The first was that my pen can't survive two hours of tense women's marathon watching related chewing without spurting me with ink.
The second was that when a British (read English) hope fails valiantly in their marathon attempt, loads of Irish (yep, where are you on the medal table?) athletics fans turn up across the nation
laughing saying she never had a chance, ever, at anything, at all.
The third insight into life is that just because something is novel and different doesn't mean it is good. This moment of clarity came to me while perched on a table a far corner of 'Grand Central'. I'm
not fond of the bar itself, it used to be a dark run-down rock pub with a dodgy clientele and expensive beer, now it is just a dark rock pub with a dodgy clientele and expensive beer. It does have one big
positive, and that is that it is fairly long, so when a band is playing at one end, some relief can sought as I am doing as I write this (note, I am currently actually at a computer typing, but this article was
written with a leaky chewed pen in the pub).

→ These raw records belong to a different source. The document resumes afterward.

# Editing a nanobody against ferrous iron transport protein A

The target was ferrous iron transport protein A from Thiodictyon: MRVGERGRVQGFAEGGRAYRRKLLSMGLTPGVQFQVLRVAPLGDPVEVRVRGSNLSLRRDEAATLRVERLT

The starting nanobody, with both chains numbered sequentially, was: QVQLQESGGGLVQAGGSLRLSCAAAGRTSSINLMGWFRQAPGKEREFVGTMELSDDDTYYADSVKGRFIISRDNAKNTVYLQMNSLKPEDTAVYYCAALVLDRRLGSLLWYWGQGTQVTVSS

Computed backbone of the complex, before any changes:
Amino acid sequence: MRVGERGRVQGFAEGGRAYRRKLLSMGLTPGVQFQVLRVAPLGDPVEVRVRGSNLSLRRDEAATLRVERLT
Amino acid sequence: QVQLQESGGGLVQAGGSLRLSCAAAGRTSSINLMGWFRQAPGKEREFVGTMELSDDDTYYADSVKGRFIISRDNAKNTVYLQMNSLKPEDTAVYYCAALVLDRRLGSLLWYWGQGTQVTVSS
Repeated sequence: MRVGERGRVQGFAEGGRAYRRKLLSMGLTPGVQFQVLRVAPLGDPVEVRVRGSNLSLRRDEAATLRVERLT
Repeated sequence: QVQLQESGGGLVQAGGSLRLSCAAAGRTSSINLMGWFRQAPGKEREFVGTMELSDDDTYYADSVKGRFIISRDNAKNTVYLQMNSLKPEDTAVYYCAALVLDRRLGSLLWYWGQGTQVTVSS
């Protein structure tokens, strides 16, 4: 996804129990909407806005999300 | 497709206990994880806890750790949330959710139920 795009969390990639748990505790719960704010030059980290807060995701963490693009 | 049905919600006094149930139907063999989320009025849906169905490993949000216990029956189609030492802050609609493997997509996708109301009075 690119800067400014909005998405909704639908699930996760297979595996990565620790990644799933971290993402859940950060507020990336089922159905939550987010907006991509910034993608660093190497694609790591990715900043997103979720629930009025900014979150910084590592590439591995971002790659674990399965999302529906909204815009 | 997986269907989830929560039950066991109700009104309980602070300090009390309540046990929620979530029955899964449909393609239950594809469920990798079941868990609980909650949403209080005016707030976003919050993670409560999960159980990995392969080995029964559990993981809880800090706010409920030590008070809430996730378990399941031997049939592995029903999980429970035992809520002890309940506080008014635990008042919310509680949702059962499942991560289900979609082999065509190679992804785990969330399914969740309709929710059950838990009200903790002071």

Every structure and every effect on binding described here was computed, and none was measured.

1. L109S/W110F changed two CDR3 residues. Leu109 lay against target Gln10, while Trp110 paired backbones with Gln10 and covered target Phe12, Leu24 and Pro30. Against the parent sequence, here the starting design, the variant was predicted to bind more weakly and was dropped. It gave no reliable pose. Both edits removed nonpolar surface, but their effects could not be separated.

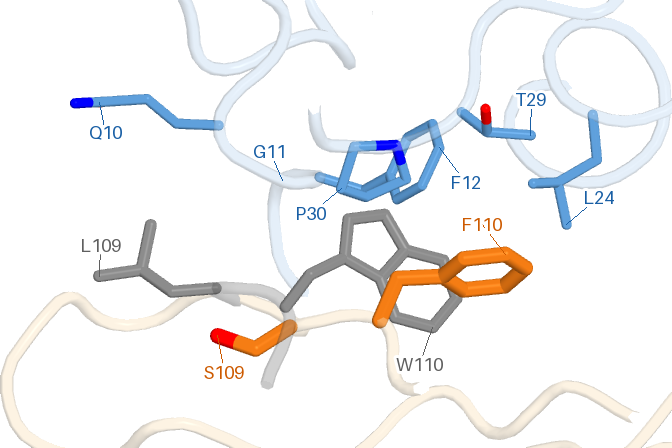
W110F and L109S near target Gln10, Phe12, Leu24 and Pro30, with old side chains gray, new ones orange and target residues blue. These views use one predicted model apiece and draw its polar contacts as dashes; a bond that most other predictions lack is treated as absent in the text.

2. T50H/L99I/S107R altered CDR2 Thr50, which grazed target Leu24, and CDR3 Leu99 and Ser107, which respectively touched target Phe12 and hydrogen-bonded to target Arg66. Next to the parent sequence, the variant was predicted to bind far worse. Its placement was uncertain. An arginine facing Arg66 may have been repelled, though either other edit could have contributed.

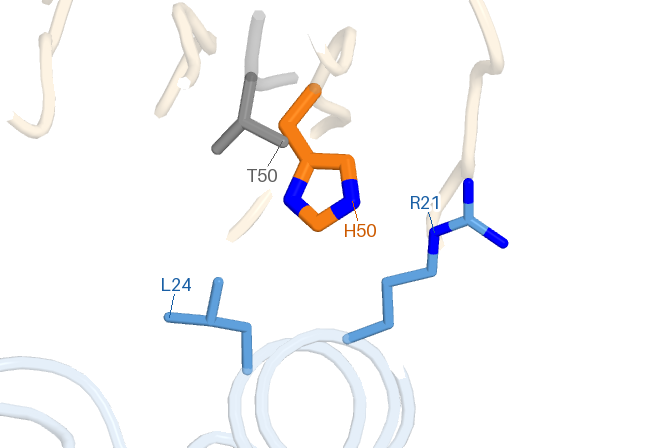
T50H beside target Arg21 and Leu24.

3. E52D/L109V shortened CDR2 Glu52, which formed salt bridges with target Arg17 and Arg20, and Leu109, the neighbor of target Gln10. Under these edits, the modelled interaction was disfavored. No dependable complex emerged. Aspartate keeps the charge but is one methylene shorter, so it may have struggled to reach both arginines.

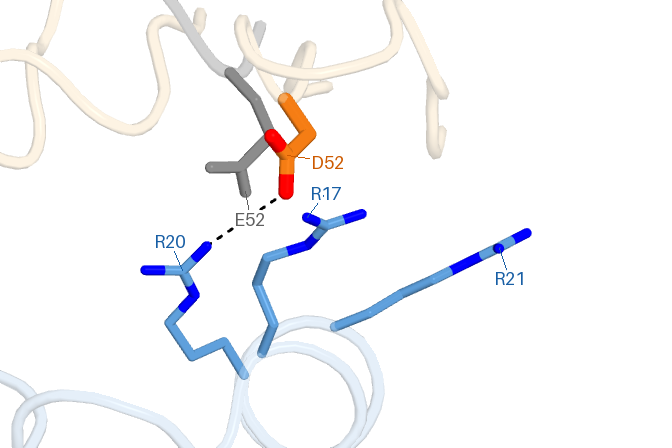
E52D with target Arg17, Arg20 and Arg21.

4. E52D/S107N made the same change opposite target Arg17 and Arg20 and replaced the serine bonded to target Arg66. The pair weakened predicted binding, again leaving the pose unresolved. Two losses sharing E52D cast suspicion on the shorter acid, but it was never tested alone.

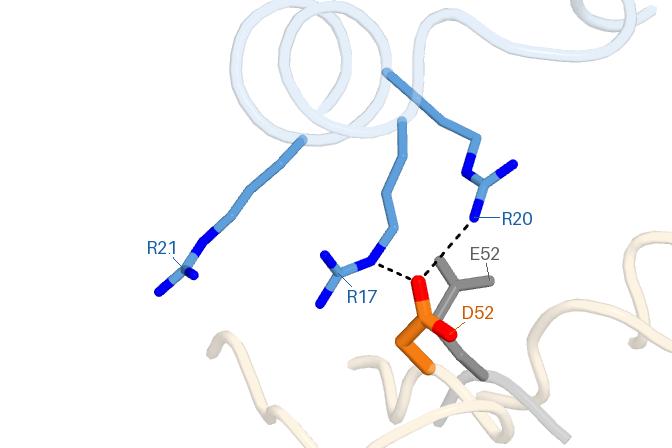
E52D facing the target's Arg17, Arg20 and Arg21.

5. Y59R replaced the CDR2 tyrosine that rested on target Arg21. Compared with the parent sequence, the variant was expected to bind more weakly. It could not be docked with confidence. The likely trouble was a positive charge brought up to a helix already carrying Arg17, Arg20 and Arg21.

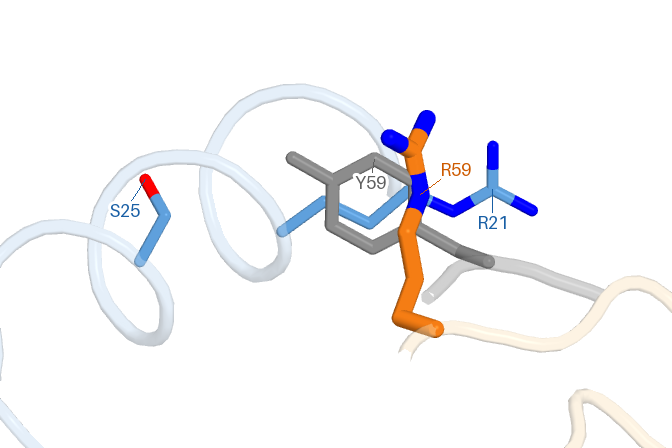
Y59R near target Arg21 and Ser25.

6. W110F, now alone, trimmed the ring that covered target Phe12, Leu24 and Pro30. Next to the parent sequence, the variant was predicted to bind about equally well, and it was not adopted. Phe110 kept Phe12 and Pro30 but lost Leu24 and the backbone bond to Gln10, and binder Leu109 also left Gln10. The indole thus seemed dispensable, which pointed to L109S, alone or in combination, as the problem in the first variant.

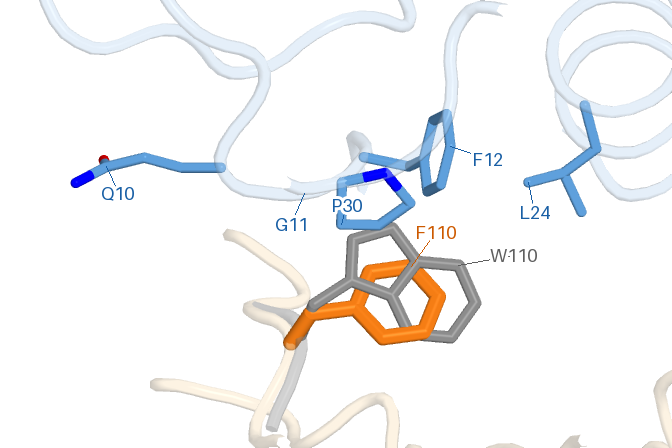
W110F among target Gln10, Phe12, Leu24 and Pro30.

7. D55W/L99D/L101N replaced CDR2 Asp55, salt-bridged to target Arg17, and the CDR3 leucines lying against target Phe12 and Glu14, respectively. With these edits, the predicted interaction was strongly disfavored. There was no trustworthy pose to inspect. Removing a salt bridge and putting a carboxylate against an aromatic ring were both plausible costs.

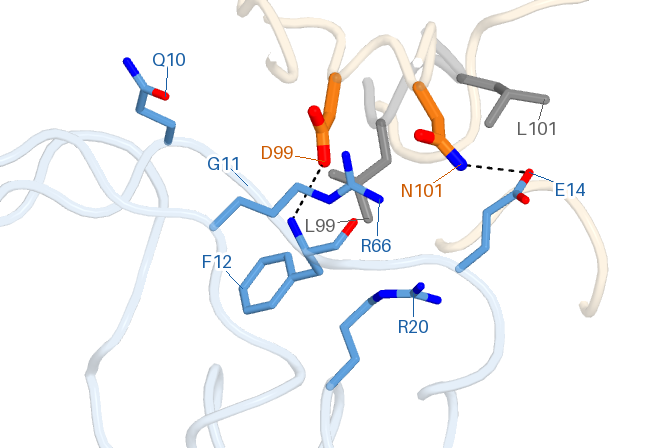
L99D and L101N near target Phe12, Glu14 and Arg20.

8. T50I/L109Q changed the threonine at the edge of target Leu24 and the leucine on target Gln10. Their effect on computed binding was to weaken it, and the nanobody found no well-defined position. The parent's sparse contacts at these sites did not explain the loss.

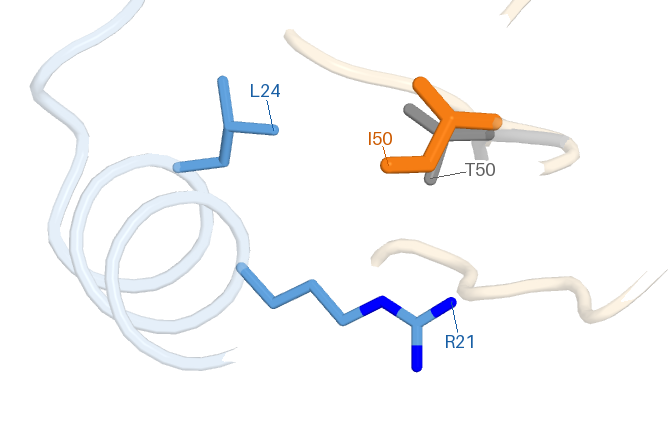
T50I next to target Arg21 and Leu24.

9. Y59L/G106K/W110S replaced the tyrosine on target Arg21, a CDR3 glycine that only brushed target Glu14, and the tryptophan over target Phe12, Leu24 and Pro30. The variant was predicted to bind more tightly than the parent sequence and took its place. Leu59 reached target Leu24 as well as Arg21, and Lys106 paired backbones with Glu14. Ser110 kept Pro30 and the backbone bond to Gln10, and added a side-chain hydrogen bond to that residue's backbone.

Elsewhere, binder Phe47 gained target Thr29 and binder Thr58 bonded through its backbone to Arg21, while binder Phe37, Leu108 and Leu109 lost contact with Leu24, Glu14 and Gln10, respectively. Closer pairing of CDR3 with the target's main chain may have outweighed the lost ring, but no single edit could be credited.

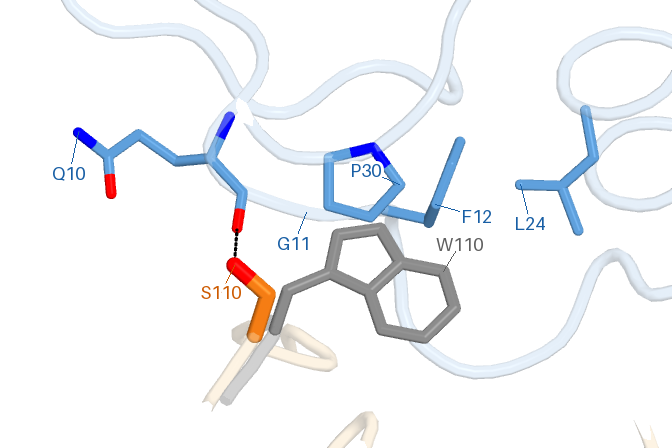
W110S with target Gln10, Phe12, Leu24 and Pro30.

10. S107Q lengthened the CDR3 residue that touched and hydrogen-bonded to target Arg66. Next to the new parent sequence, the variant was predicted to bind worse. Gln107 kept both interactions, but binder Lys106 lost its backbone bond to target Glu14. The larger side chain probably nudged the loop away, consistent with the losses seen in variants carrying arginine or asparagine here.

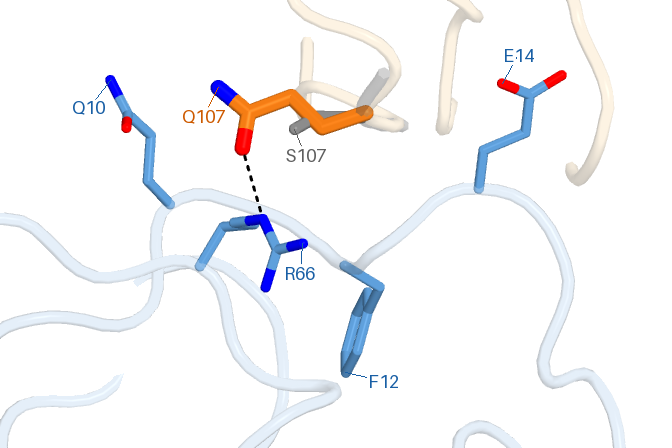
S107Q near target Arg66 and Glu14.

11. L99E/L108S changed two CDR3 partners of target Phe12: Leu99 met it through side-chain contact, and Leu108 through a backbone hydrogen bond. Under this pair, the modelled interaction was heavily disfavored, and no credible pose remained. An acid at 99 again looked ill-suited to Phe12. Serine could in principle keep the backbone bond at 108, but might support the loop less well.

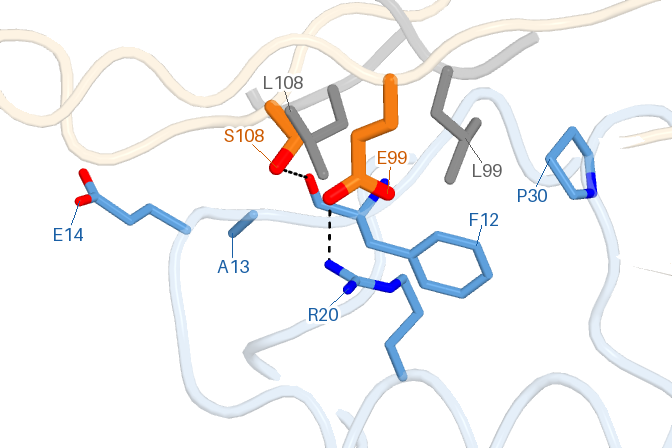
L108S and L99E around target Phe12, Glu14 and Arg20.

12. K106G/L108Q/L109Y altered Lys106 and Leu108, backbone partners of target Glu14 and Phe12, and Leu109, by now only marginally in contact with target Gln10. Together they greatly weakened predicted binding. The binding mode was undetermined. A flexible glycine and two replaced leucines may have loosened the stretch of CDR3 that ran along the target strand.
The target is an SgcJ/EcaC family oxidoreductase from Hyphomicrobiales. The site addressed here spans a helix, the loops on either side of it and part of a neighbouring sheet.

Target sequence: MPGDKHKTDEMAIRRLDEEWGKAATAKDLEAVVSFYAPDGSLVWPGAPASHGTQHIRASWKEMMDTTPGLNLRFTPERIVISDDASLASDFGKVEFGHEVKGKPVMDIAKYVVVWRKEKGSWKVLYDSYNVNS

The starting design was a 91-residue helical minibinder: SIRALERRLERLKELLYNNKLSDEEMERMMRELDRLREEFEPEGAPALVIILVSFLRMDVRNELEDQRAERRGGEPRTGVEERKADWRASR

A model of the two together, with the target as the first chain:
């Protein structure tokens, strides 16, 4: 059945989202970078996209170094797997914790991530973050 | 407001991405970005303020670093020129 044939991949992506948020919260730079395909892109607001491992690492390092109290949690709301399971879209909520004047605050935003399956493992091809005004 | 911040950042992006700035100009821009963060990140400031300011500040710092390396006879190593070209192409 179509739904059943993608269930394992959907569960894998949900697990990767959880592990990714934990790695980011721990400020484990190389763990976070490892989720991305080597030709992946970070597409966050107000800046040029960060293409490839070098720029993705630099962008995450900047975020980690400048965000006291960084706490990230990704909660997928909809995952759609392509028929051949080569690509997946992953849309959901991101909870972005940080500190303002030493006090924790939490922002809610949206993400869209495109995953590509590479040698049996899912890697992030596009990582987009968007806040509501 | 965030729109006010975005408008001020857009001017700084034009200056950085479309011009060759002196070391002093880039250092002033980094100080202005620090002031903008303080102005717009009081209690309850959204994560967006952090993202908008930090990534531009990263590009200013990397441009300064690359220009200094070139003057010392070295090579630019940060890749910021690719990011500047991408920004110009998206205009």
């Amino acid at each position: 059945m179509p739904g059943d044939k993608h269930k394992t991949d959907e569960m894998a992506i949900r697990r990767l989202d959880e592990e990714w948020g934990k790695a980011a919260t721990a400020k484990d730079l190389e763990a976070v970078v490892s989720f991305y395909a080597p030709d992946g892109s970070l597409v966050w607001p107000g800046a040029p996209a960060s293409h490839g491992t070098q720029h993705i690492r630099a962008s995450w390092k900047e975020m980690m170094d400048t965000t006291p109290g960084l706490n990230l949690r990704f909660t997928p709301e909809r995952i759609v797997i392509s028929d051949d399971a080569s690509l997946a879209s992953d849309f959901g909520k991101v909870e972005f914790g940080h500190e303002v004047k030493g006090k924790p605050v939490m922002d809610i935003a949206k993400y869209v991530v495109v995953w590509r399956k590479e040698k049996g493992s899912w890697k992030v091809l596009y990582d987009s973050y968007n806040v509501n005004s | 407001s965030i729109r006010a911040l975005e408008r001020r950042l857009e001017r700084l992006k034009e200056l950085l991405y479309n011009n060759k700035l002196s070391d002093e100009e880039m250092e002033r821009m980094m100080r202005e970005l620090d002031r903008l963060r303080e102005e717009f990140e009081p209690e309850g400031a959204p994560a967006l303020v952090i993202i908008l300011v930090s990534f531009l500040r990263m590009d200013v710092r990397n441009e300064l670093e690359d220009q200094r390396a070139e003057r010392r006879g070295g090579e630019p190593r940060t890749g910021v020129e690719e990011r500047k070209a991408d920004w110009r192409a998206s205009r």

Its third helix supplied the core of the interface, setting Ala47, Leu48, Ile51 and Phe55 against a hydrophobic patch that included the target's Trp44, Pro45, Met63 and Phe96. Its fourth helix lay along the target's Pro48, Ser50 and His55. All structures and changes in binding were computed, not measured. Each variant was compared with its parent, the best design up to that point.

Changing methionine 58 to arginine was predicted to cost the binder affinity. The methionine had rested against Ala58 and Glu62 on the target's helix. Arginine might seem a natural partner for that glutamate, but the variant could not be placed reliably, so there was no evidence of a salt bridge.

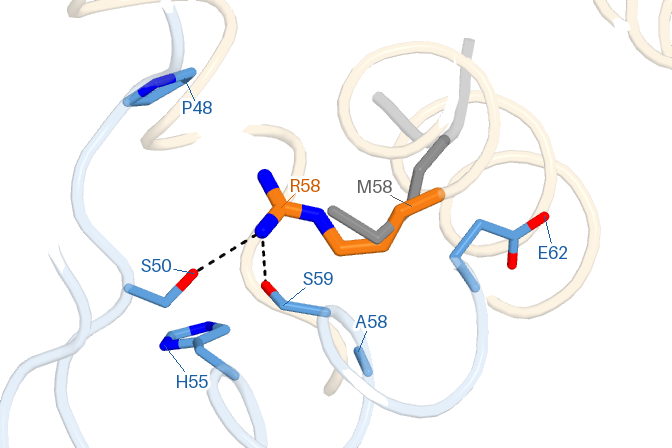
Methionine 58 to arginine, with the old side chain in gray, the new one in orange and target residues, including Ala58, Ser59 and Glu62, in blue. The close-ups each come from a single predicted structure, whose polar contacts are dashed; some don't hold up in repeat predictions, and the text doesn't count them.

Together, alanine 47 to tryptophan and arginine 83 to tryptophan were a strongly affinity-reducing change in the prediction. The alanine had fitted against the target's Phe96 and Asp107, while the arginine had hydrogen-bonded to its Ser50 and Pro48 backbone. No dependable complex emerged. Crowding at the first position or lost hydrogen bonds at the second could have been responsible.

The band that currently is breaching the piece is called 'Mrs. Cakehead', and I really think a name like that says it all. It was a three piece act, with the music coming from a theremin, some pre-recorded backing tracks and a weird keyboard thing that you have to blow into from a plastic pipe (obviously for people who can't afford the batteries of a proper keyboard). Three left over hippies manned the stage, looking like a band that not only the 60s forgot about, but the 70s, 80s and 90s too, and the 00s were wishing for a bout of amnesia round about 20 seconds into the set. Vocals (mainly about pickled eggs) were provided by someone who could only be a drunk uncle doing a poor 'The Streets' impression. Sadly the only impression I was getting was that there was a room of old ladies in Droylesdon or some other god-forsaken backwater of the rainy city that are missing their bingo caller.
Sure, the band were brave to get up and do their own thing, and me more than anybody has to applaud that, but a lion-tamer who sticks his head in a lions mouth is brave, when the lion closed his month, the tamer was instantly deemed stupid.
The fourth thing I found out today was never exaggerate your own knowledge.